US Trends

how does the medium age of alberta compare to canada

Short answer: Alberta’s median age is younger than Canada’s; recent sources show Alberta around 38 years versus the Canadian median about 41–42 years.

Quick numbers

  • Alberta median age ≈ 38 years (2021 census and recent provincial analyses).
  • Canada median age ≈ 41–42 years (recent census estimates and population reports).

What that means (simple interpretation)

  • Alberta’s population remains relatively younger than the national average because it has a higher share of working-age people and fewer seniors proportionally, which lowers its median age compared with Canada as a whole.
  • Over time Alberta has been aging (median moved up from the mid-30s toward high 30s), but it still sits below most provinces on median age.

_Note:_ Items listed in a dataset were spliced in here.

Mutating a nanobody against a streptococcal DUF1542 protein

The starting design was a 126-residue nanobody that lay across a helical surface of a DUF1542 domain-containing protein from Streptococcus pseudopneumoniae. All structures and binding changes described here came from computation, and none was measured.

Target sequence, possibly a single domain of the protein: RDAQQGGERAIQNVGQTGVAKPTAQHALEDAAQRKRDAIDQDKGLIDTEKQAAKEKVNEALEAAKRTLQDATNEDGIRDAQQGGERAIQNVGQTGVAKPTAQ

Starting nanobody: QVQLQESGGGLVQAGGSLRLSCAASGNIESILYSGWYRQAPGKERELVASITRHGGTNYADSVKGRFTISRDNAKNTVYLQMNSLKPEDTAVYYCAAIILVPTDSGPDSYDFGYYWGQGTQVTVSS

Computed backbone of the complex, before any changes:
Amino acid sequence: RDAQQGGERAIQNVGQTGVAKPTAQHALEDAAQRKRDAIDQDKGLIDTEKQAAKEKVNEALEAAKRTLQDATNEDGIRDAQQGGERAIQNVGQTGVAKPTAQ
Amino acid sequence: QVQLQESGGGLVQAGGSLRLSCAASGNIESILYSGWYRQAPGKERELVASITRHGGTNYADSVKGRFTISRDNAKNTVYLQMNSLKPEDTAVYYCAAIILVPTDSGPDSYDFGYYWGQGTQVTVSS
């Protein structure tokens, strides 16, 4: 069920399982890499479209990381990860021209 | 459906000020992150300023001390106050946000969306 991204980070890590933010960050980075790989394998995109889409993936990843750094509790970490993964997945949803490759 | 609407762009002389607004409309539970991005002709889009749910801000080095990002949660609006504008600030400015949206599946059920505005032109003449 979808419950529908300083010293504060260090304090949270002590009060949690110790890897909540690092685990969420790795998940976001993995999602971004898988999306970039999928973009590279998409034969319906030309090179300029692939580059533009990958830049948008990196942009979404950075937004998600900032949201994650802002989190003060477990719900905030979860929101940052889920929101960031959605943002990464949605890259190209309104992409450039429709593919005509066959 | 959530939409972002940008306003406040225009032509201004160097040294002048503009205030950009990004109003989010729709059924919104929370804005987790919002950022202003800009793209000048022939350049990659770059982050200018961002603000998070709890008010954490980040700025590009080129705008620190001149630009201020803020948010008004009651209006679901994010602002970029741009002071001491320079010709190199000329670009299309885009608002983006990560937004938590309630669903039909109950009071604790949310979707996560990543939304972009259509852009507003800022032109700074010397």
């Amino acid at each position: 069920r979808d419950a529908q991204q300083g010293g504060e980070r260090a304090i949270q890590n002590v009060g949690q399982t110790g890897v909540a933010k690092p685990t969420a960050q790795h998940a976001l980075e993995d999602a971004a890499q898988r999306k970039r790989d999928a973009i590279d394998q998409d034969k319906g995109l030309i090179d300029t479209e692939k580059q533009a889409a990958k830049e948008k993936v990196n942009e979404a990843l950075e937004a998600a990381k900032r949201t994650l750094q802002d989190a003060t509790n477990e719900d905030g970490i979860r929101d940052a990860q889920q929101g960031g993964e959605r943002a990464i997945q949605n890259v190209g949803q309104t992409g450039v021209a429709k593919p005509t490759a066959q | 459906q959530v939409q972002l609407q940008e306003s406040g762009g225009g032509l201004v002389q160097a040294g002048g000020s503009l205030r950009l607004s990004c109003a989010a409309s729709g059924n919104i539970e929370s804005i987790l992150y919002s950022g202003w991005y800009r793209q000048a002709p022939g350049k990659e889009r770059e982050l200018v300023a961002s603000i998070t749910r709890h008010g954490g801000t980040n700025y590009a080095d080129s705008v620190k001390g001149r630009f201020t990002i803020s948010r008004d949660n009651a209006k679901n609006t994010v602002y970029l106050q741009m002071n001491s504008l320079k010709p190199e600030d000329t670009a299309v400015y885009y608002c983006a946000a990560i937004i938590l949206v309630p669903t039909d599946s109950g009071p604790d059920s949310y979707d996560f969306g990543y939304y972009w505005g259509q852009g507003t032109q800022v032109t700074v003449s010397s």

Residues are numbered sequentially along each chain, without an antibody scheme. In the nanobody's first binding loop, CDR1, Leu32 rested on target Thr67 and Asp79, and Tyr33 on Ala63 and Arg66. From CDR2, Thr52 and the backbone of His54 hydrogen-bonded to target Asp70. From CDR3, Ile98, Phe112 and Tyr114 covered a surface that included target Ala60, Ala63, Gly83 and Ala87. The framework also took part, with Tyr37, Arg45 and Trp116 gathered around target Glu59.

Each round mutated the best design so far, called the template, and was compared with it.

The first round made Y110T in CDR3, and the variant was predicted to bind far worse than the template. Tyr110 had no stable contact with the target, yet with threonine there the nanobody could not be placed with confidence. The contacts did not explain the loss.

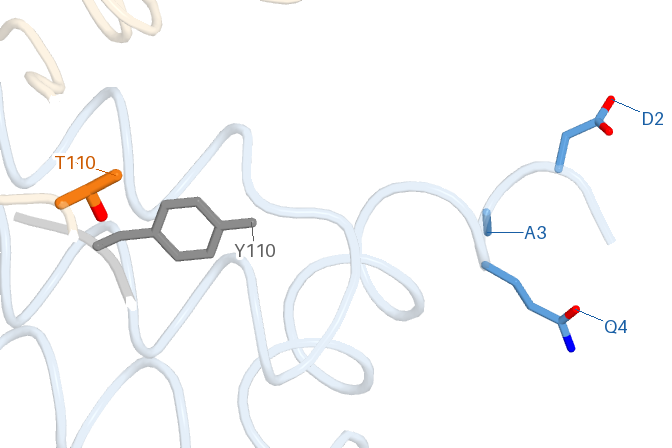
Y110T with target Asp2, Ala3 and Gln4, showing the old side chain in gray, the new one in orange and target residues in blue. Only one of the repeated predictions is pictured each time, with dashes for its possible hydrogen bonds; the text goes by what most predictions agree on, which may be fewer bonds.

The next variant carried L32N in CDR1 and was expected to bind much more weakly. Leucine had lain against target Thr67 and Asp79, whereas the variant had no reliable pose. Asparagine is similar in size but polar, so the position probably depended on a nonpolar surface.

Trend and projection context

  • Between 2016 and 2021 Alberta’s median age increased faster than Canada’s (Alberta rose about 1.6 years vs Canada about 0.4 years), reflecting both cohort aging and shifting migration patterns.
  • Projections expect the median age in Alberta to continue rising toward the low-40s by mid-century, narrowing but not necessarily eliminating the gap with Canada.

Short table — median age (illustrative)

[3] [10][3]
RegionTypical recent median age
Alberta~38 years
Canada~41–42 years
If you want, I can:
  1. Pull the exact median-age numbers from the 2021 Census and the latest 2024 estimates and make a small chart; or
  2. Break the comparison down by age groups (0–14, 15–64, 65+) and show proportions for Alberta vs Canada.